### [What is needed]
Word for word, restate the entries below from their first line through the line that contains "## 1. Heavy F103->M".

### [Records supplied]
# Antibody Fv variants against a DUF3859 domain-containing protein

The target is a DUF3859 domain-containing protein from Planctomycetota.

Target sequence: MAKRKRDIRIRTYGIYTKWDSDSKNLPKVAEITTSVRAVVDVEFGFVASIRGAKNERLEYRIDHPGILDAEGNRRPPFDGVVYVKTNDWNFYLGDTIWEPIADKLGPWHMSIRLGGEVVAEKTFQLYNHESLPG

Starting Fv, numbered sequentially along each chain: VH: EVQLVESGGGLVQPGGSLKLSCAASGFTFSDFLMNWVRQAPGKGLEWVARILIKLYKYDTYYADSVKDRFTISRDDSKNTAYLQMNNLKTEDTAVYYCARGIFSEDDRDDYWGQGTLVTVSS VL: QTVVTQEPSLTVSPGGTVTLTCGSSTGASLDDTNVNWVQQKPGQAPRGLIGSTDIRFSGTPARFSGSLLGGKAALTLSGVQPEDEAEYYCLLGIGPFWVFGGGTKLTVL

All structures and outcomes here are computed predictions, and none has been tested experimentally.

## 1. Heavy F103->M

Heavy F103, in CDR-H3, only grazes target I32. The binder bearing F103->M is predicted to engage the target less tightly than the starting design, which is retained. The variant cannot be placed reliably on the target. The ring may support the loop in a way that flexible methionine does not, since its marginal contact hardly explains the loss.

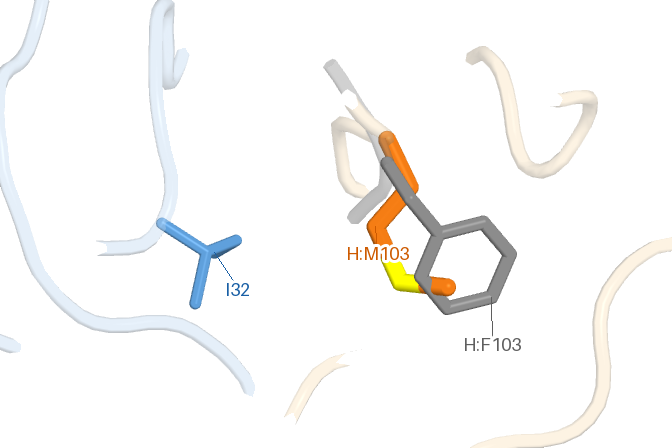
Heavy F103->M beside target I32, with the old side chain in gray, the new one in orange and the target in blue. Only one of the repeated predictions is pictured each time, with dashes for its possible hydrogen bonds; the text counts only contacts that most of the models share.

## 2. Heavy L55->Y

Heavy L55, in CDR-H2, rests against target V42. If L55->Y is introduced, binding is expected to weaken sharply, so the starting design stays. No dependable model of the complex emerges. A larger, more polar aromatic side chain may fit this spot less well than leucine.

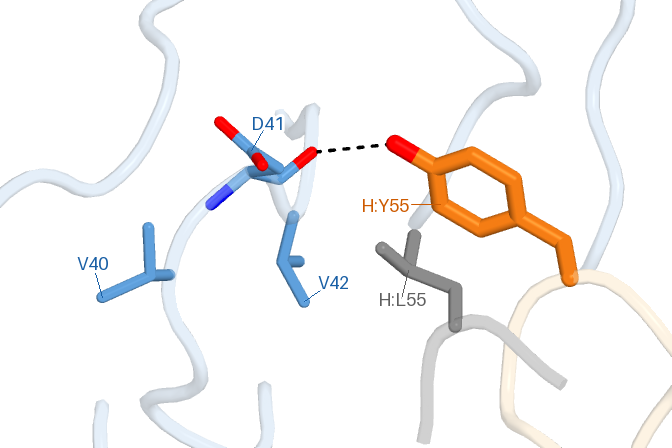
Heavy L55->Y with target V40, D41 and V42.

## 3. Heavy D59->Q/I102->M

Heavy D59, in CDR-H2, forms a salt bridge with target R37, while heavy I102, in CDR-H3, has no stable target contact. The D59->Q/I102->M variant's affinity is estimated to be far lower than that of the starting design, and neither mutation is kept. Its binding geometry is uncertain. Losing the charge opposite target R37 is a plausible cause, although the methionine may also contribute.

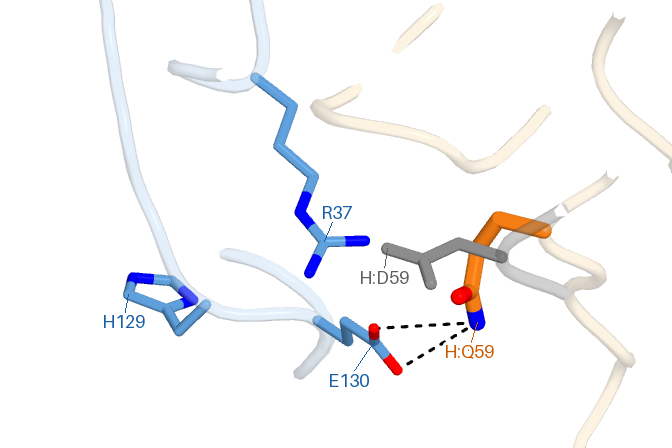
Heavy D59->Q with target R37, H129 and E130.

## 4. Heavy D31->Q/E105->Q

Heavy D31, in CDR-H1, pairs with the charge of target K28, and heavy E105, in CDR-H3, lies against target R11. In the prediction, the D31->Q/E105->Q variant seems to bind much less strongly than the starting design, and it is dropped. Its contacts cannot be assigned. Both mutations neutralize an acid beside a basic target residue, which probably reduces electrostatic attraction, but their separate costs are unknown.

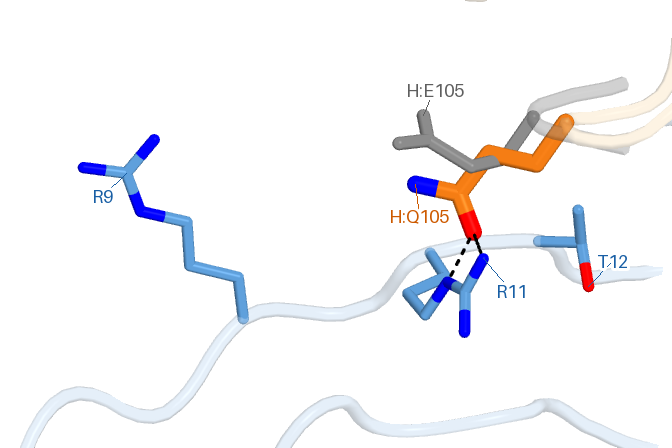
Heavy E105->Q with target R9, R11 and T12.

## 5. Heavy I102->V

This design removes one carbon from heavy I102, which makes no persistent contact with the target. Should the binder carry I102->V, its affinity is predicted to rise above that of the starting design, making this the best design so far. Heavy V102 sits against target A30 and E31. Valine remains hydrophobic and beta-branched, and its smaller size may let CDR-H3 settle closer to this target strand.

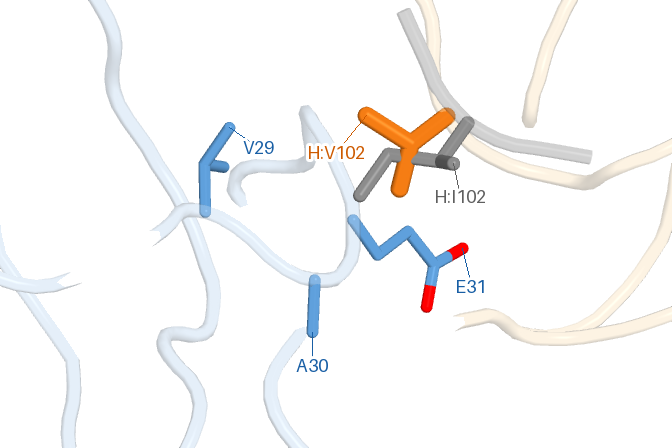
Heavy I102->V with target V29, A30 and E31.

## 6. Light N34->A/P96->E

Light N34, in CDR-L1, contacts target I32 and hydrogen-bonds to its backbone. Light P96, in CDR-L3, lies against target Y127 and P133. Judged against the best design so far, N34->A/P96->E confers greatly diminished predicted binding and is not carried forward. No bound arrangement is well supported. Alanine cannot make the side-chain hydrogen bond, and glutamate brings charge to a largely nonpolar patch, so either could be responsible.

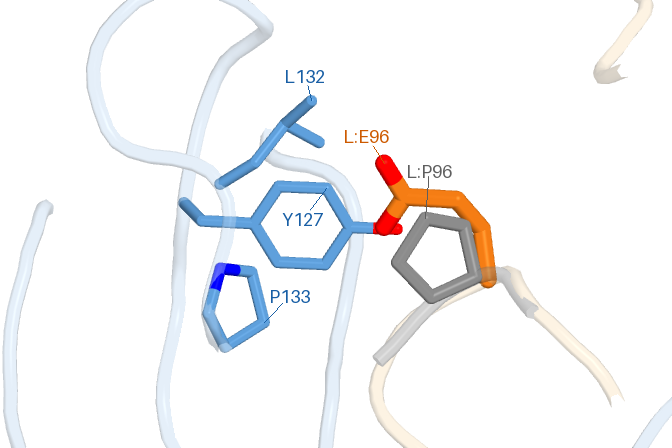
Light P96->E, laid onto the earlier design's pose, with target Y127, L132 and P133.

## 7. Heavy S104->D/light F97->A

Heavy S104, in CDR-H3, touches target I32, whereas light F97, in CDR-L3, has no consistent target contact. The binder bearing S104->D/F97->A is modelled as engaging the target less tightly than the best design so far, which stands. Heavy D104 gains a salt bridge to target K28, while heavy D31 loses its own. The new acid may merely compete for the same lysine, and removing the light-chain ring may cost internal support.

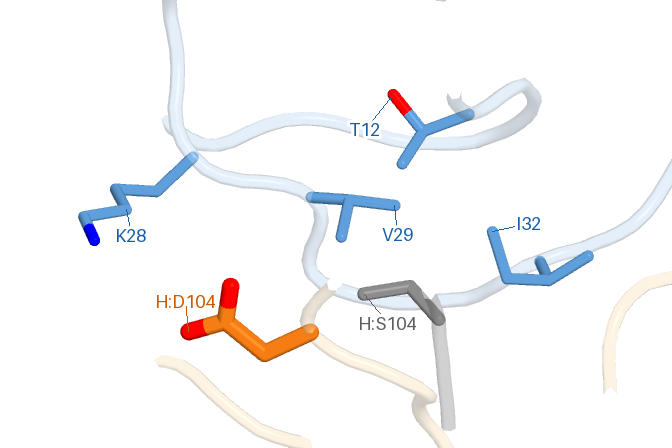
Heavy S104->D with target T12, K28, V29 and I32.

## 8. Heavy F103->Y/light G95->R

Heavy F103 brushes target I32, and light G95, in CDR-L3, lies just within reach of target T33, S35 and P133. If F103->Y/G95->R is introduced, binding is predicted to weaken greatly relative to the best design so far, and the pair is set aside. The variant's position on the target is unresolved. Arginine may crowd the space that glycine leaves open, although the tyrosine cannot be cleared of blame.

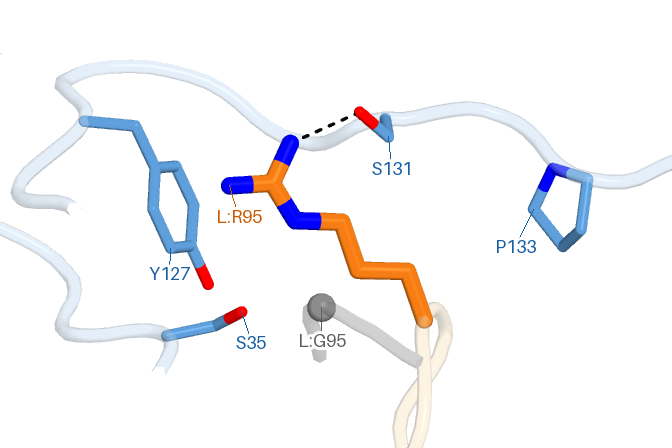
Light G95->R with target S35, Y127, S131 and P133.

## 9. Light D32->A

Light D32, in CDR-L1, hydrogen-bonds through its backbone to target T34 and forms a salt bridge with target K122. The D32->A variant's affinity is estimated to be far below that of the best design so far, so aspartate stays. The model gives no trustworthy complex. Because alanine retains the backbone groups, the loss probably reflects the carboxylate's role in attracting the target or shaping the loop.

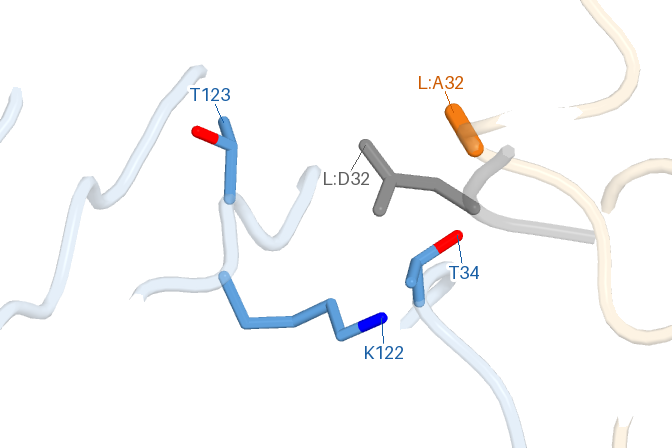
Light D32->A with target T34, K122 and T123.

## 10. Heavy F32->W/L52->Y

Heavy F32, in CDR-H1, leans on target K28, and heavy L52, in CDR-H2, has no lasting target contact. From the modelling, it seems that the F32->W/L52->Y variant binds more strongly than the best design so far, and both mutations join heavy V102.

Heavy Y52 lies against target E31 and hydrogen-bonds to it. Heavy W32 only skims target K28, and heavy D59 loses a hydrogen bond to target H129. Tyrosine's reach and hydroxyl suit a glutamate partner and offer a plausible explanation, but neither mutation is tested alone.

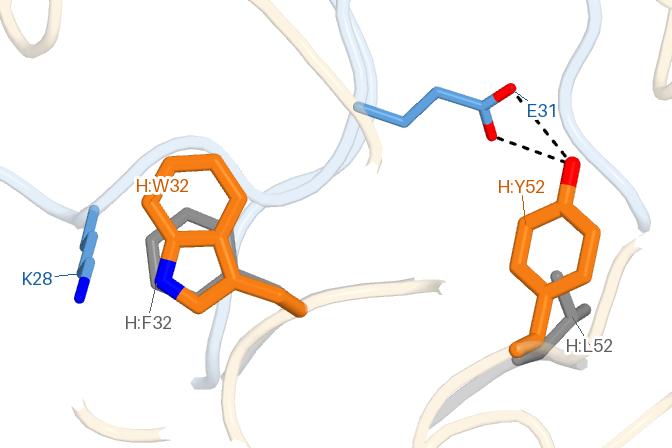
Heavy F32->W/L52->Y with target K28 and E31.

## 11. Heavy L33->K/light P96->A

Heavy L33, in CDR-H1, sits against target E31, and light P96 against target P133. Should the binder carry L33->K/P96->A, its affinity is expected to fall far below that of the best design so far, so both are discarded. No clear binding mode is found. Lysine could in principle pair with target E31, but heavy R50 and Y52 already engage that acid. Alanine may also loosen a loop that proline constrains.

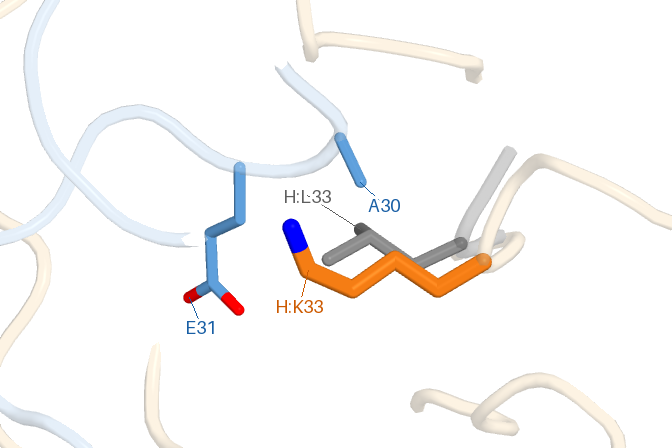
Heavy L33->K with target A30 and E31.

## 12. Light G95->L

### [Answer to the problem]
# Antibody Fv variants against a DUF3859 domain-containing protein

The target is a DUF3859 domain-containing protein from Planctomycetota.

Target sequence: MAKRKRDIRIRTYGIYTKWDSDSKNLPKVAEITTSVRAVVDVEFGFVASIRGAKNERLEYRIDHPGILDAEGNRRPPFDGVVYVKTNDWNFYLGDTIWEPIADKLGPWHMSIRLGGEVVAEKTFQLYNHESLPG

Starting Fv, numbered sequentially along each chain: VH: EVQLVESGGGLVQPGGSLKLSCAASGFTFSDFLMNWVRQAPGKGLEWVARILIKLYKYDTYYADSVKDRFTISRDDSKNTAYLQMNNLKTEDTAVYYCARGIFSEDDRDDYWGQGTLVTVSS VL: QTVVTQEPSLTVSPGGTVTLTCGSSTGASLDDTNVNWVQQKPGQAPRGLIGSTDIRFSGTPARFSGSLLGGKAALTLSGVQPEDEAEYYCLLGIGPFWVFGGGTKLTVL

All structures and outcomes here are computed predictions, and none has been tested experimentally.

## 1. Heavy F103->M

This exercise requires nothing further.